コーヒーで、果実園を歩くような感覚。
「コロンビアコーヒー」と聞くと、多くの人が「飲みやすい」「バランスがいい」というイメージを持つのではないでしょうか。でもこのビジャ・ファティマは、そのイメージをさらに上回る一杯です。チェリーの甘さ、赤スグリの酸味、ダークチョコレートの深み——飲むたびに「フルーツを食べているのか、コーヒーを飲んでいるのか」と感じる、エレガントな風味が特徴です。
蹴豆珈琲が「果実の誘惑」と名付けた理由が、一口でわかります。
コロンビア ウイラ州って?
コロンビアは南アメリカの北部に位置し、世界屈指のコーヒー産地として知られています。赤道に近いながらも、アンデス山脈の高地が広がるため、コーヒー栽培に最適な気候を持っています。
このコーヒーの産地はウイラ州 サン・アグスティン。南部アンデスに位置するこの地域は、標高1,690〜1,880mという非常に高い場所にあります。昼は温暖、夜は冷涼という大きな寒暖差が、豆に豊かな酸味と甘みをゆっくりと蓄積させます。
サン・アグスティンは世界遺産にも登録された古代遺跡で有名な地域です。数千年前の文明が育んだ大地で、今もコーヒー農家が丁寧に豆を育てています。
小さな農家が集まって作る、大きな品質
ビジャ・ファティマのコーヒーを作るのは、この地域で暮らす小規模農家たちです。大きな農園ではなく、家族経営の小さな農家が丁寧に手摘みで収穫しています。
コロンビアの高地では、標高が高い分だけコーヒーの実の成熟がゆっくり進みます。その分、糖分と酸味がじっくりと豆に凝縮され、複雑で深みのある風味が生まれます。小農家の手仕事が生む、品格のある一杯です。
「フリーウォッシュド」って何が違うの?
このコーヒーの精製方法はフリーウォッシュド(完全水洗式)。通常のウォッシュドと基本は同じですが、さらに徹底的に水で洗浄することで、豆の表面をよりクリーンな状態に仕上げます。
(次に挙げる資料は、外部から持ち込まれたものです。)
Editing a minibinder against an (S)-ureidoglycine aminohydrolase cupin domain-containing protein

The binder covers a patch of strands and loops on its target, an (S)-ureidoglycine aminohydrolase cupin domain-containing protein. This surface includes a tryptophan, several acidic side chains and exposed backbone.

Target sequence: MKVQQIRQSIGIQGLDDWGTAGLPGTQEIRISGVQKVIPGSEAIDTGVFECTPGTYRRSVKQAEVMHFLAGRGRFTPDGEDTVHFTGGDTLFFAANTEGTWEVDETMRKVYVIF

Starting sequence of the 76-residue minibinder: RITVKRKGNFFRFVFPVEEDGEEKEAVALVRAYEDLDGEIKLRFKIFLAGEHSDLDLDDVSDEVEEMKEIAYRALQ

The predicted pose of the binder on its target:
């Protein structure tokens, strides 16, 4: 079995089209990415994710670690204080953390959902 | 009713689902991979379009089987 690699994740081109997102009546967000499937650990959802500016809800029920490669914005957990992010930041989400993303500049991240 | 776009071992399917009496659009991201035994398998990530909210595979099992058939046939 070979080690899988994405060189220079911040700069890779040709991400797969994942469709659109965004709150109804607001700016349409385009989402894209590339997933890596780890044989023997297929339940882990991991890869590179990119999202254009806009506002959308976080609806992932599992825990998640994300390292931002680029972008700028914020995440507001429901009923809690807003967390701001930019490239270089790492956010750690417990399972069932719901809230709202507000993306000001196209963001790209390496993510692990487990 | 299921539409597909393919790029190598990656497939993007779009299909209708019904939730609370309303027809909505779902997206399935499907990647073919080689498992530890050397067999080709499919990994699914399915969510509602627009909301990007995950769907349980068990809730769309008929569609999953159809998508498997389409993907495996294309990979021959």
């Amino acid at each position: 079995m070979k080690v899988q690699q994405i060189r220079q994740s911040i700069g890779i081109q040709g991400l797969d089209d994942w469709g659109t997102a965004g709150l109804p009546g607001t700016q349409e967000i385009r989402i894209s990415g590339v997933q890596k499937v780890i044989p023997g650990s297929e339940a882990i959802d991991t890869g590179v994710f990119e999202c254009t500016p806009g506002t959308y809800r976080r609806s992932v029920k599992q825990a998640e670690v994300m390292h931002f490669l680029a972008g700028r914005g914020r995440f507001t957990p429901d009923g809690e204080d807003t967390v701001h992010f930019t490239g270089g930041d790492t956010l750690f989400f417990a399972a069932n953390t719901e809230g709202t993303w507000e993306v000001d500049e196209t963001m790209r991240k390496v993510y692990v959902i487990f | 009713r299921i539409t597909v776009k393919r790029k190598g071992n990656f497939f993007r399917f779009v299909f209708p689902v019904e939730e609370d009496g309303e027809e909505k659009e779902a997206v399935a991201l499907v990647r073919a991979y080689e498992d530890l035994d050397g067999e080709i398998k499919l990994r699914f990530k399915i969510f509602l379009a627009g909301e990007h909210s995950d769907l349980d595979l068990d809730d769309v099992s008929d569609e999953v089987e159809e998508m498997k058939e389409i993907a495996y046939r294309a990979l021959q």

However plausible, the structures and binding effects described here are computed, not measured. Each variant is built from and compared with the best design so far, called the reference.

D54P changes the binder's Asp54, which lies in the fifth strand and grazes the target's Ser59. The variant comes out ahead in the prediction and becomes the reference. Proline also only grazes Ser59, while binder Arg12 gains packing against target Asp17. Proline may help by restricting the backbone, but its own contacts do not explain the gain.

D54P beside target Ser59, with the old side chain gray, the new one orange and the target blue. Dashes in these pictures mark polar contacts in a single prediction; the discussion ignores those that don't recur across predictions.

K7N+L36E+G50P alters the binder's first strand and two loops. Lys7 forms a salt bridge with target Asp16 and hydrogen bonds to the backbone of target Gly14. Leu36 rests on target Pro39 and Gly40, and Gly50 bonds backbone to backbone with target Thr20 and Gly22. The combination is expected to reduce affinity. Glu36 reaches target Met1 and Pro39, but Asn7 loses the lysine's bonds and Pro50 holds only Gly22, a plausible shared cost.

収穫したコーヒーの実から外皮と果肉を除去した後、発酵槽で一定時間発酵させ、大量の清水で完全に洗浄します。豆に余分なものが一切残らないため、コーヒー本来の味が最もクリアに表現されます。
結果として、フルーティな酸味が鮮明に出て、後味がきれいに消えていく「透明感のある風味」になります。ビジャ・ファティマのチェリーや赤スグリの風味が際立つ理由がここにあります。
どんな味がするの?
おいしく飲むコツ
焙煎度:浅煎り〜中煎りがおすすめ。チェリーや赤スグリのフルーティな酸味が最もよく出ます。
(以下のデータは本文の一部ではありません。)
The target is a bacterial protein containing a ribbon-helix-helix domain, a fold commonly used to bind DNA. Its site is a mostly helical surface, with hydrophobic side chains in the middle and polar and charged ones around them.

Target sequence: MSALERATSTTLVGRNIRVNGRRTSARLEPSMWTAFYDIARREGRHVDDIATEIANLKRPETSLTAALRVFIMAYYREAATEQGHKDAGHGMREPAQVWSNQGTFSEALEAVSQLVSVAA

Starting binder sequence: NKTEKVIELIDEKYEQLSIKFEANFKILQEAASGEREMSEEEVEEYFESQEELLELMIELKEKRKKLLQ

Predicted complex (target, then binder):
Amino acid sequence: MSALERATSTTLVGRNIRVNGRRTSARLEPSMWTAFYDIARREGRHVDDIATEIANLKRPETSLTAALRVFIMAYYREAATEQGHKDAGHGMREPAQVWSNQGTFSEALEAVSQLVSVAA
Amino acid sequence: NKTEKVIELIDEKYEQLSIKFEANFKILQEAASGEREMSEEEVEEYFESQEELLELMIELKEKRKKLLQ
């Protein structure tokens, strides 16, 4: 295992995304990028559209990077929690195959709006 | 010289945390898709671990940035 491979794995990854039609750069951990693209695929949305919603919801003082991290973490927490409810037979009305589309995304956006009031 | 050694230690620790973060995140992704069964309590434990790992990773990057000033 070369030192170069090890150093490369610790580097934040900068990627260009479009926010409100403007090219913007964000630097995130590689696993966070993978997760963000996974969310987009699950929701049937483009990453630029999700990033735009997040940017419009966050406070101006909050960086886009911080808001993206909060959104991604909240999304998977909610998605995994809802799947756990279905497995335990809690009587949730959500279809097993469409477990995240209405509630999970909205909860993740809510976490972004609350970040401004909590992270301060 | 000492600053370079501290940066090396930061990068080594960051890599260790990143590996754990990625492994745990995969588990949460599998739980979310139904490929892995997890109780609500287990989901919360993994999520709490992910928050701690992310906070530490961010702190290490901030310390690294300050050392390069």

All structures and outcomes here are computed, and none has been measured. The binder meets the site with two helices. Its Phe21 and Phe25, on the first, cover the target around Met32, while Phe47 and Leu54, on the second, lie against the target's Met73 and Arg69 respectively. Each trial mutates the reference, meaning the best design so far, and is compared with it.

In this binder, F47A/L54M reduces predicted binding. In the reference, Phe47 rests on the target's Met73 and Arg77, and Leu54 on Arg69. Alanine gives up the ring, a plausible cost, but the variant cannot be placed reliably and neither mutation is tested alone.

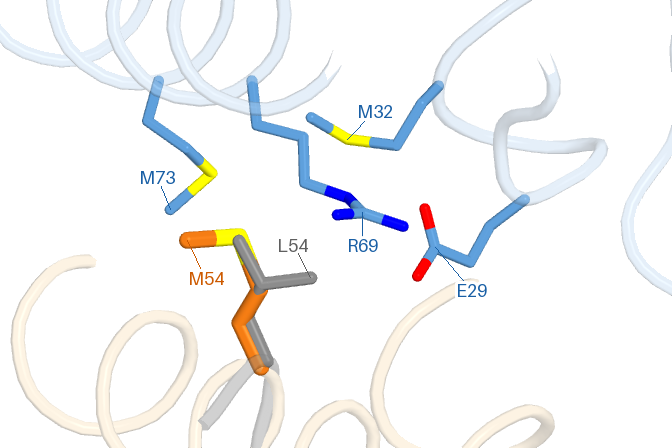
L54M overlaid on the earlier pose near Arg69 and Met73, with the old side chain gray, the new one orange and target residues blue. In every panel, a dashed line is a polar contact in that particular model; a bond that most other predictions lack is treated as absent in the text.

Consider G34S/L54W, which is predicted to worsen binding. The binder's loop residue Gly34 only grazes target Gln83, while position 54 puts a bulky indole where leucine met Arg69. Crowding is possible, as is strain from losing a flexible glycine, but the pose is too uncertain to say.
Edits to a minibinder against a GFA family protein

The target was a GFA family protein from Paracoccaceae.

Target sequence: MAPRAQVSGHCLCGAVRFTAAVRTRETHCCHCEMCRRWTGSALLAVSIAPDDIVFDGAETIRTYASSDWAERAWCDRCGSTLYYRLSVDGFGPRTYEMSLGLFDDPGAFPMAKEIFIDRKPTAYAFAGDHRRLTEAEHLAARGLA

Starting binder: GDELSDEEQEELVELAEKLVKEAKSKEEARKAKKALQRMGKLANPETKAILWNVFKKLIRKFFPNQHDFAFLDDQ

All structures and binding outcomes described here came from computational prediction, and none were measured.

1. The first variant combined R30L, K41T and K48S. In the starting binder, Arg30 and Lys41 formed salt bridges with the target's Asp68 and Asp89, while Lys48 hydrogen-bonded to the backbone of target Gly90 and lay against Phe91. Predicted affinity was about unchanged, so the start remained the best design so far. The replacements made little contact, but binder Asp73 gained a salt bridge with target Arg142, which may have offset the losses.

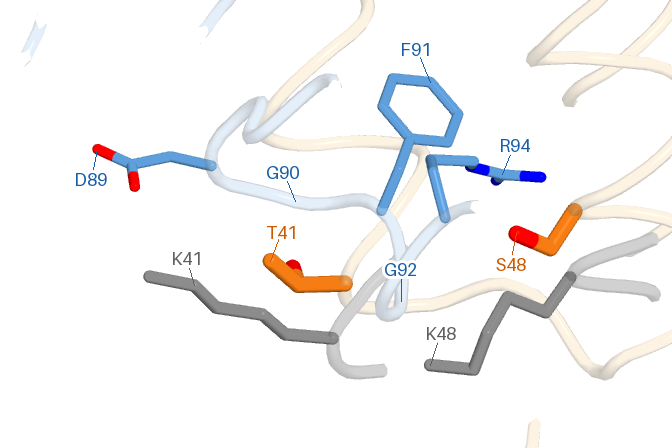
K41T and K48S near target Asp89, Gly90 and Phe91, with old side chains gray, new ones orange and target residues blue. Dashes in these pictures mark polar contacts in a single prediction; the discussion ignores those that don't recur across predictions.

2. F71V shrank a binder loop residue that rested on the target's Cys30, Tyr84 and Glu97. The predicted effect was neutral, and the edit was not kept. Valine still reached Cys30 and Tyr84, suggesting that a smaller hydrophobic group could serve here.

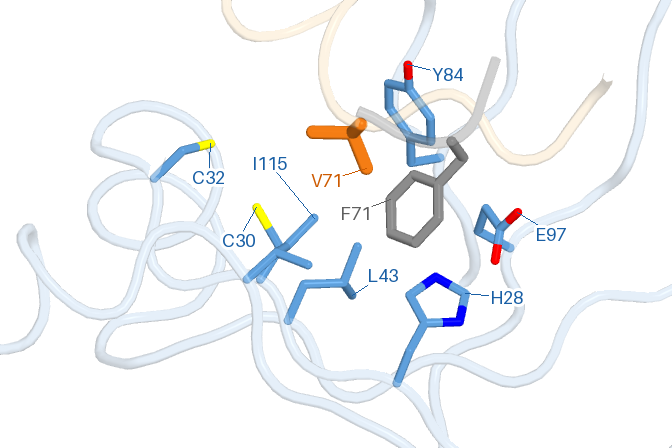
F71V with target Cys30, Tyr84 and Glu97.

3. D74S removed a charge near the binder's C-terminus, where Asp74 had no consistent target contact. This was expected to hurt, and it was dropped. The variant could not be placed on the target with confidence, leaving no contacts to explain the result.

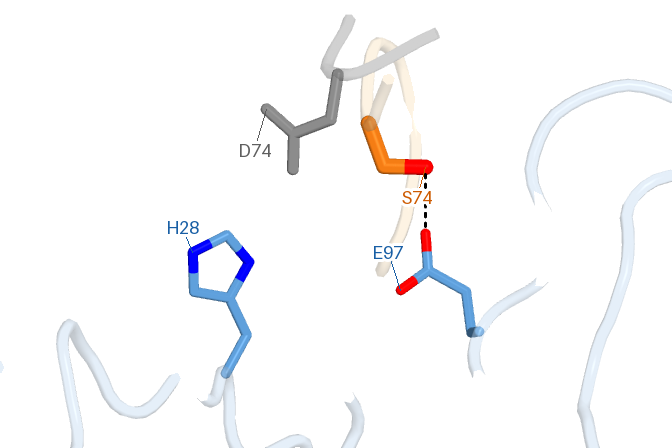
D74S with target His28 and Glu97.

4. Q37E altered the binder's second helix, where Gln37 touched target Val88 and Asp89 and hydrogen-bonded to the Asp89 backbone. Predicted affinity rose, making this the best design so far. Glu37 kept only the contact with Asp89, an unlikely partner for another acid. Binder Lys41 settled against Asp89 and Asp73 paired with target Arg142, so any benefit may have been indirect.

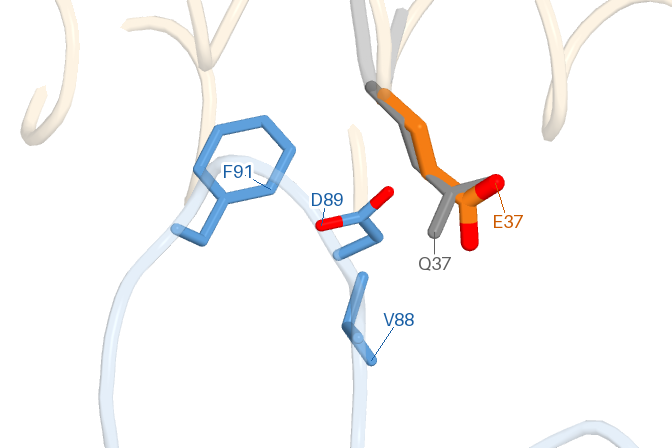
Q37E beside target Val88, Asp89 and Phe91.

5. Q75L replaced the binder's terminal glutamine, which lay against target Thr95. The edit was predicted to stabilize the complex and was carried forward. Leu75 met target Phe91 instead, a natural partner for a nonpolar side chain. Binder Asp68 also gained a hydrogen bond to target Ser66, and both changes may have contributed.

ハンドドリップ:お湯は88〜91℃。少し低めの温度でゆっくり注ぐと、果実感が華やかに引き立ちます。
ホット一択:このコーヒーはホットで飲むのが一番。温かい状態でゆっくり飲むと、チェリーとチョコレートの複雑な風味が時間をかけて変化していきます。
ペアリング:ベリー系のジャムを使ったスコーンや、ダークチョコレートとの相性が最高です。
「コーヒーってこんなに華やかなの?」——このコロンビアは、そんな驚きを運んでくれる一杯です。ゆっくりと時間をかけて、果実の変化を楽しんでください。